What you do with all of this
The final step, which I mostly leave for readers to work out for themselves but which is built into the method, is praxis, the insistence that analysis has to connect to action. Marx’s point in the Theses on Feuerbach was that “the philosophers have only interpreted the world, the point is to change it.” Dialectical materialism isn’t an academic exercise. It’s a method for understanding the world well enough to know where to intervene.
This doesn’t mean every analysis has to end with a to-do list. It means that the analysis should clarify what the actual possibilities are, given the material conditions, historical development, contradictions, and systemic forces you’ve identified. What can actually be done? Which actions address the principal contradiction rather than a secondary one? What would need to change before certain possibilities become available?

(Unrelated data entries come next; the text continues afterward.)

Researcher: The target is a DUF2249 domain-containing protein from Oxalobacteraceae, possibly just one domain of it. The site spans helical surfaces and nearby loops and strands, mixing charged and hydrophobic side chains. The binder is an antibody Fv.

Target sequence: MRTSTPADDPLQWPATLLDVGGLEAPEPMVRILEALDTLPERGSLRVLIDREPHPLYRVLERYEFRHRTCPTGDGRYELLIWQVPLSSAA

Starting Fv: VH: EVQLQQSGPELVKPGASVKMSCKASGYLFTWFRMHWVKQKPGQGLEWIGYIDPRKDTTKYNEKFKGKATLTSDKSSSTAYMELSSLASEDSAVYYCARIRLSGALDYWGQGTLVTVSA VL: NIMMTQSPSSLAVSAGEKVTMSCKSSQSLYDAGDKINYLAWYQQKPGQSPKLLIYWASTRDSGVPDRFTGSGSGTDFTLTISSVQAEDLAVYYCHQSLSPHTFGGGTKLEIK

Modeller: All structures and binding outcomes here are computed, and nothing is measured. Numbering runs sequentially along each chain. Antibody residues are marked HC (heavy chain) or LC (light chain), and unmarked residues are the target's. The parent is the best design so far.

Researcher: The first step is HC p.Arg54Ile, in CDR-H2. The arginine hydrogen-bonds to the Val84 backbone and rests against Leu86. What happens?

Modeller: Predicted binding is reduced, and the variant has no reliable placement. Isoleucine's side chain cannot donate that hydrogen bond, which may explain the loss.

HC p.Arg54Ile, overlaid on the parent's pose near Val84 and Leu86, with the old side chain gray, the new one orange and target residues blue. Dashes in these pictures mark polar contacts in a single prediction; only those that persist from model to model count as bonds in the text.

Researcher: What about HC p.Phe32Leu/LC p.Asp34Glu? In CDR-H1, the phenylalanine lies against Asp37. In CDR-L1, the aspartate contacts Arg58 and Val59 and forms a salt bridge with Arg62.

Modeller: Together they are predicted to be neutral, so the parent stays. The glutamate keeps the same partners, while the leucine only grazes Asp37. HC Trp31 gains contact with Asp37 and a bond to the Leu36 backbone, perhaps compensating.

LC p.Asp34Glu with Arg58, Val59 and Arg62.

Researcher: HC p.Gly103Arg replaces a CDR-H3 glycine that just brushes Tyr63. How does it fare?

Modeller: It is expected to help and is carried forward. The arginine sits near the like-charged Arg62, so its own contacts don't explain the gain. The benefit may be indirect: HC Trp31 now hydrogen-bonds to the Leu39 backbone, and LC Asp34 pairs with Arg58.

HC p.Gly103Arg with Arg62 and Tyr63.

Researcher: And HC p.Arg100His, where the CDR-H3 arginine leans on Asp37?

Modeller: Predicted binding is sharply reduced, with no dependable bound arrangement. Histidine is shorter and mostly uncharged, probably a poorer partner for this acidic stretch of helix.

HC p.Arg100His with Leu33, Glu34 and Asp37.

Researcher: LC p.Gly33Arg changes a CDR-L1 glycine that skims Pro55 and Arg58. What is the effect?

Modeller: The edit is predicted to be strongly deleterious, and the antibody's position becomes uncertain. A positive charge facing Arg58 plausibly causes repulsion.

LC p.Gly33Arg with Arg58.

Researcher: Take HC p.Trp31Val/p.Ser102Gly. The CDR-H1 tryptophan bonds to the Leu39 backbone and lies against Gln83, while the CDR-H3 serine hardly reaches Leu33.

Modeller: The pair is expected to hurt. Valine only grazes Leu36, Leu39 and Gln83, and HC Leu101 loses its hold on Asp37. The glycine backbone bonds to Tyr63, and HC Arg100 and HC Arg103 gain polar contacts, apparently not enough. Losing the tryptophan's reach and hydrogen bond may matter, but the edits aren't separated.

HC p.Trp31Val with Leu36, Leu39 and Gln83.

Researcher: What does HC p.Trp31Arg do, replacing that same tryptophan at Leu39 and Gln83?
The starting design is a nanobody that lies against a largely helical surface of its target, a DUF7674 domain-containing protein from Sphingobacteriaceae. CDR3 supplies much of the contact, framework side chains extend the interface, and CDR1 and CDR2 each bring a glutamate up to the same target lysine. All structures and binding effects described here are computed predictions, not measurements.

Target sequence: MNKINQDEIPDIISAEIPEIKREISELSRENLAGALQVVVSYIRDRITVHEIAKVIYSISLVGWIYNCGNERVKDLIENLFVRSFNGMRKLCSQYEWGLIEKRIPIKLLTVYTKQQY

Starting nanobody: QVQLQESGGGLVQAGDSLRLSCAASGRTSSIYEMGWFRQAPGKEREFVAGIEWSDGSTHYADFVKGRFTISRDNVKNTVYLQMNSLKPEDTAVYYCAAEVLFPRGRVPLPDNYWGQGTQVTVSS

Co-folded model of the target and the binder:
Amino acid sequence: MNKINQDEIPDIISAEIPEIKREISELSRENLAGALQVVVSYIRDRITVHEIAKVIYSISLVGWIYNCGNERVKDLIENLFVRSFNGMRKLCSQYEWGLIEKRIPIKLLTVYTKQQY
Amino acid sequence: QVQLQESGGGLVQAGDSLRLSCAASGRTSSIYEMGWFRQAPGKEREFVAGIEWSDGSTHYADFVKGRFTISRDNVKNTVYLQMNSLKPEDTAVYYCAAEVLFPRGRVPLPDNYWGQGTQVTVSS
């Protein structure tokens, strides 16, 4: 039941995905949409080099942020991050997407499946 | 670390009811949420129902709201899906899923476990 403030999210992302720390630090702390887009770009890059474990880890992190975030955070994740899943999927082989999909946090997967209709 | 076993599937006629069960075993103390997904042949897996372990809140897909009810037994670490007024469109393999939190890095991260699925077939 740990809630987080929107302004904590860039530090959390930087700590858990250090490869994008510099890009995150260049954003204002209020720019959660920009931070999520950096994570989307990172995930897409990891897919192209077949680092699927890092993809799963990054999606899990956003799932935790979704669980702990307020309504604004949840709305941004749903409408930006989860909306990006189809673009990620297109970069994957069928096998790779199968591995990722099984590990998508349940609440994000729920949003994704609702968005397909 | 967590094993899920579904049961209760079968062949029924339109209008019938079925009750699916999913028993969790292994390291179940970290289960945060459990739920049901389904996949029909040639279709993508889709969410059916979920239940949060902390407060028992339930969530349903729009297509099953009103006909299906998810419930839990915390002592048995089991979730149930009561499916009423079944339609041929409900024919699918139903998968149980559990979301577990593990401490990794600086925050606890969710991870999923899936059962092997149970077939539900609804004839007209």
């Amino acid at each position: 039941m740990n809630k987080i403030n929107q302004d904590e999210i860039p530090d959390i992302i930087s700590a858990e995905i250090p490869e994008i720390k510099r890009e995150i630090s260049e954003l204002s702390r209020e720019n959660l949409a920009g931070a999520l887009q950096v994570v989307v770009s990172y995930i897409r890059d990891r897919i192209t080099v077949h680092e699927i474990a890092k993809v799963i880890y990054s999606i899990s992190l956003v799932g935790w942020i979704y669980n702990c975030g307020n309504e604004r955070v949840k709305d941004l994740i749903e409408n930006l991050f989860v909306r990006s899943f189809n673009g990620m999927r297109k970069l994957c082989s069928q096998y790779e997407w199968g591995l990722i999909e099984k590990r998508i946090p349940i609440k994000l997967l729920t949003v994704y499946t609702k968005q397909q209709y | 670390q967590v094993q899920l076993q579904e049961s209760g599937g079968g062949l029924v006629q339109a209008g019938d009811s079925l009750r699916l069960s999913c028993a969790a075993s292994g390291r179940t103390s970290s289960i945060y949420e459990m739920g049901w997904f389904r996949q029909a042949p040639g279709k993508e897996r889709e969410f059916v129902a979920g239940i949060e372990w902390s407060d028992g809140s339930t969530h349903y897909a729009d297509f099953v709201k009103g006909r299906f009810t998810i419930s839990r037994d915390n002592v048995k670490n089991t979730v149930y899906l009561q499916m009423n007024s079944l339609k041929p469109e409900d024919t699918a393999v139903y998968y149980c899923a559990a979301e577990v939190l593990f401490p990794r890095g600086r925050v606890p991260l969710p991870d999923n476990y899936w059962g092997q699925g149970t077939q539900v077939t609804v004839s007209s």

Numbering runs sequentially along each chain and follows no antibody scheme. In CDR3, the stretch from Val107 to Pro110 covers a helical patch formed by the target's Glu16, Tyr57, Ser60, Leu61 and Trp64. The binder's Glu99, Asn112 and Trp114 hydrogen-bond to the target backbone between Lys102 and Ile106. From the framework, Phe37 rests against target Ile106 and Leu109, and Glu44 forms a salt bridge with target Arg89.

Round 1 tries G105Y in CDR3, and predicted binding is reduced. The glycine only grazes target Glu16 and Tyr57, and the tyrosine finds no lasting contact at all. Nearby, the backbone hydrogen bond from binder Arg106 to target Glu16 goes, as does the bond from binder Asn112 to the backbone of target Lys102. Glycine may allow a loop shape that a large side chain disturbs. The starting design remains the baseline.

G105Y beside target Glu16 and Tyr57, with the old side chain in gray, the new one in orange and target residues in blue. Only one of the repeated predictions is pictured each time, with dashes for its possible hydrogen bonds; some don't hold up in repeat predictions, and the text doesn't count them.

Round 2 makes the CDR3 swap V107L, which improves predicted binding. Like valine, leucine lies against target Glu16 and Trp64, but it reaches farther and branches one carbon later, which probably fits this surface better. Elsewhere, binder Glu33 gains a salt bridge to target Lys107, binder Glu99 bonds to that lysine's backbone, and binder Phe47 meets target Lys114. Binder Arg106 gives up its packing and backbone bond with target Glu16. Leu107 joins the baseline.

This is where the method is most honest with you, because it will often tell you that the thing you want to do is not yet possible, that the conditions aren’t there, that the contradiction hasn’t sharpened enough, that the class forces needed for transformation haven’t organised. That’s not pessimism. That’s realism about the terrain you’re operating on. And it’s more useful than optimism that ignores the terrain, because it tells you what needs to be built before the change you want becomes achievable.
It also forces you to ask not just ‘what is the solution?’, but ‘what is the solution to implementing this solution?’. It’s great having a solution that feels like it will work, but if there is no real plan for implementing it, or there are real obstacles that haven’t been considered, it very well could fail.
Why bother?
I think the reason dialectical materialism matters, beyond its usefulness as an analytical tool, is that it changes the questions you ask. Instead of “is this fair?”, you ask “who benefits from this arrangement, and what material forces sustain it?” Instead of “why won’t the government fix this?”, you ask “what structural pressures make this outcome more likely than the alternative, regardless of who is in government?” Instead of “what should we believe?”, you ask “what conditions produce these beliefs, and whose interests do they serve?”

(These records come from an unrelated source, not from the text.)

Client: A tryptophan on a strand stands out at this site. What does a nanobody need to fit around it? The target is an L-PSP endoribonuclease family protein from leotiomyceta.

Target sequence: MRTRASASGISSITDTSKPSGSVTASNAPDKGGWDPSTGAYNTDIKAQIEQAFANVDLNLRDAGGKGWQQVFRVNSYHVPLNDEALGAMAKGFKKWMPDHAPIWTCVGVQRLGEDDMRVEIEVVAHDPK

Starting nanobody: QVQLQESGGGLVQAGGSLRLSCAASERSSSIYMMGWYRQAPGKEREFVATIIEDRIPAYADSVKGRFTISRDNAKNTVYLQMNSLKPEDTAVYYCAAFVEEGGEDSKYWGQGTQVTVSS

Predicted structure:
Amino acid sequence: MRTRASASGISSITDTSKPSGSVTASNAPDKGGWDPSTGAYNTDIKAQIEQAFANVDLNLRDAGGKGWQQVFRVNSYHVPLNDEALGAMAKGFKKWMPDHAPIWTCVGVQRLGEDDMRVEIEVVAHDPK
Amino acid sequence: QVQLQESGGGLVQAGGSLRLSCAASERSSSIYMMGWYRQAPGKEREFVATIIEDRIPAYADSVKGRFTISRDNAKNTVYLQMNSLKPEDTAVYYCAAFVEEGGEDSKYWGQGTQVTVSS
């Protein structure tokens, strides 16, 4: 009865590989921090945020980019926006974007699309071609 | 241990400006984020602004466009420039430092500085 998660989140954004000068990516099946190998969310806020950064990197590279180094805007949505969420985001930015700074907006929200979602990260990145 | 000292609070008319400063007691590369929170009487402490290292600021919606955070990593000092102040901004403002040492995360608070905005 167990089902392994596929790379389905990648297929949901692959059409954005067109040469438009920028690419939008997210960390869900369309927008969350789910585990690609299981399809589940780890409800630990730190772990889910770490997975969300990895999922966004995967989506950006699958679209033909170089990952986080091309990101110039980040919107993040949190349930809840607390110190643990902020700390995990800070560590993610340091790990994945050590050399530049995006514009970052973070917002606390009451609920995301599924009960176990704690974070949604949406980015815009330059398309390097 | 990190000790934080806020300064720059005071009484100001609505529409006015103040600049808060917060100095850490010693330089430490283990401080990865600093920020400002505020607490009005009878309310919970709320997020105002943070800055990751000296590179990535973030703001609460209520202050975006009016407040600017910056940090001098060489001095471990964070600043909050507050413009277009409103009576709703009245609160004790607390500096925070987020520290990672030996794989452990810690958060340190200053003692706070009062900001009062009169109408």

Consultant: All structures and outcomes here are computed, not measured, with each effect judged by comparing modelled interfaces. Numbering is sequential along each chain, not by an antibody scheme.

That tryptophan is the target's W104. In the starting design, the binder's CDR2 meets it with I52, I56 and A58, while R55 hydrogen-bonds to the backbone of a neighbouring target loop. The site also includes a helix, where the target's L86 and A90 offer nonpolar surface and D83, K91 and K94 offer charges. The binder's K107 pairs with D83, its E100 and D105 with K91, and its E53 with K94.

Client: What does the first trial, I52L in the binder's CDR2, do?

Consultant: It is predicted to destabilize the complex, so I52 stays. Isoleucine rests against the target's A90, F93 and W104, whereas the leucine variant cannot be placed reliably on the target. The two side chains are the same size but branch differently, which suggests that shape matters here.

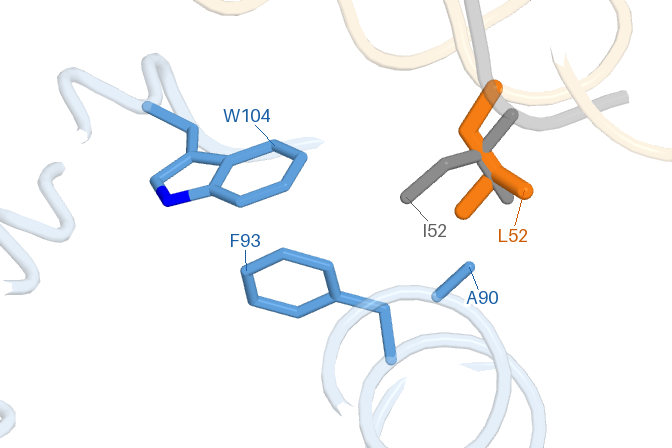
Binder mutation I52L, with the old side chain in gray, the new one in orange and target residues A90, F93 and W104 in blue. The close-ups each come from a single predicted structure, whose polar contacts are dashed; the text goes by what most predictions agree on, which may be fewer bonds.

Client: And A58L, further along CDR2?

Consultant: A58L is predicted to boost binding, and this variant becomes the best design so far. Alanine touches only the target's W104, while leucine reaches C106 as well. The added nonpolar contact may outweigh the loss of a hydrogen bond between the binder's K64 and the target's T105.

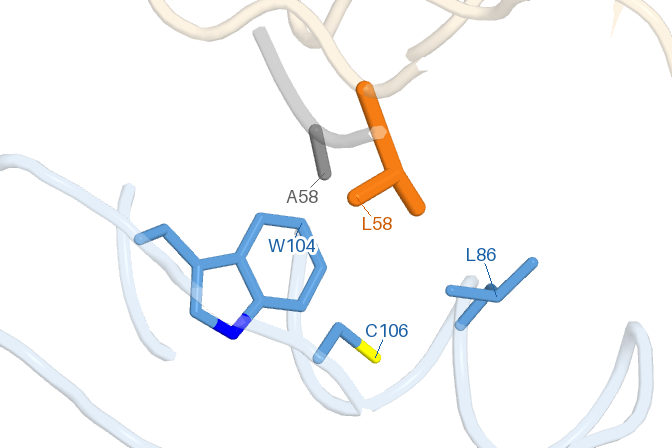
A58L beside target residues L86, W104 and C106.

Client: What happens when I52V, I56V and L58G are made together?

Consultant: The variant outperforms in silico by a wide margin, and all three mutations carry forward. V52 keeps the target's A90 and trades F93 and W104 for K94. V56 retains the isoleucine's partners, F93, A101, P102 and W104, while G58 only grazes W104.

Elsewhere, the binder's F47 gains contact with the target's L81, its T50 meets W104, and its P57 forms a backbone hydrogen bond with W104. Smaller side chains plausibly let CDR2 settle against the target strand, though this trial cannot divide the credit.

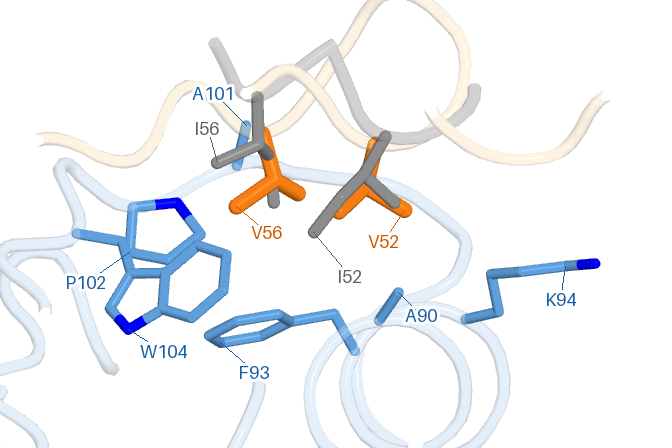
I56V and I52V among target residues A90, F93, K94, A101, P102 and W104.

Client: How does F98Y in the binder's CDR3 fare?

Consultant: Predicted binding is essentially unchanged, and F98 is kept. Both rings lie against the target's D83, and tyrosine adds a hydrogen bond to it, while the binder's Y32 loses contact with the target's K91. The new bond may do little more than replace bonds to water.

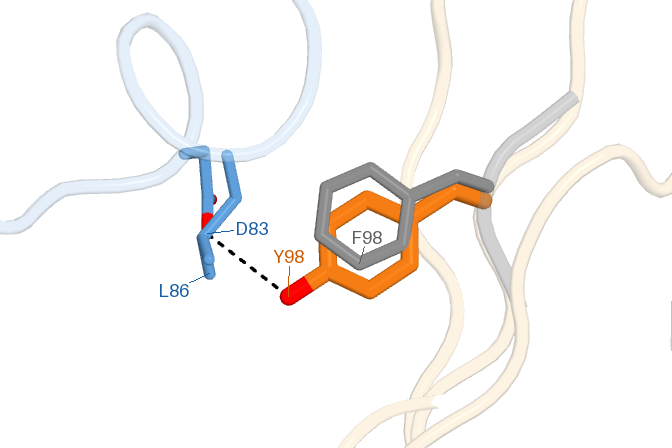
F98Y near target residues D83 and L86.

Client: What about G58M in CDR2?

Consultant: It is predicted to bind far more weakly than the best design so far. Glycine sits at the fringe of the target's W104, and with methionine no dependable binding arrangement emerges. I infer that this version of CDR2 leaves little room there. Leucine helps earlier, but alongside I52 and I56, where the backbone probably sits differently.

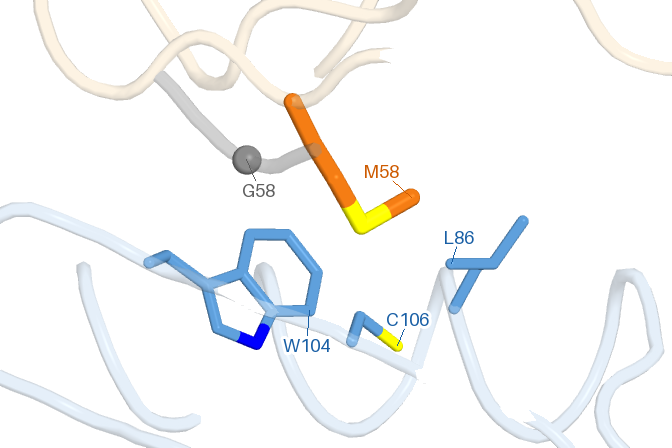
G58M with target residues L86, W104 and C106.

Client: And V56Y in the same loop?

These are better questions. Not because they always give comfortable answers, but because they give accurate ones. And accuracy is the precondition for any serious attempt to change things. You can’t fight a system you don’t understand, and you can’t understand a system by starting from what you wish it was. You have to start from what it is, from the material reality, and work from there.
That’s what dialectical materialism is. Not a set of conclusions, but a method for reaching them. The conclusions might change as conditions change, but the method holds.




I saved this article for future reference because it's a really good and simple explanation. But I'd also like to say...it kind of jolts me into a realization that is uncomfortable; it makes me realize how ingrained idealist thinking is--in literally everything from our personal lives to current events to history (we in the west are all so reactionary), and how far we have to go to bring about change. The idea that humans go around thinking that such and such can occur with no regard for material conditions, and then acting upon these "thoughts" is, and has been very dangerous. This article also makes me want to know more about pre-colonial times. How were indigenous people's lives structured? What specifically made their culture so sustainable? And how can we return to a version of that? I've been reading a bit more about Anarchism. I was initially steered away from this line of thinking from a group that I joined. But I always had an attraction to that system of beliefs. I think Anarchism holds some benefits for the future, along with Marxism. I believe that maybe the two can co-exist.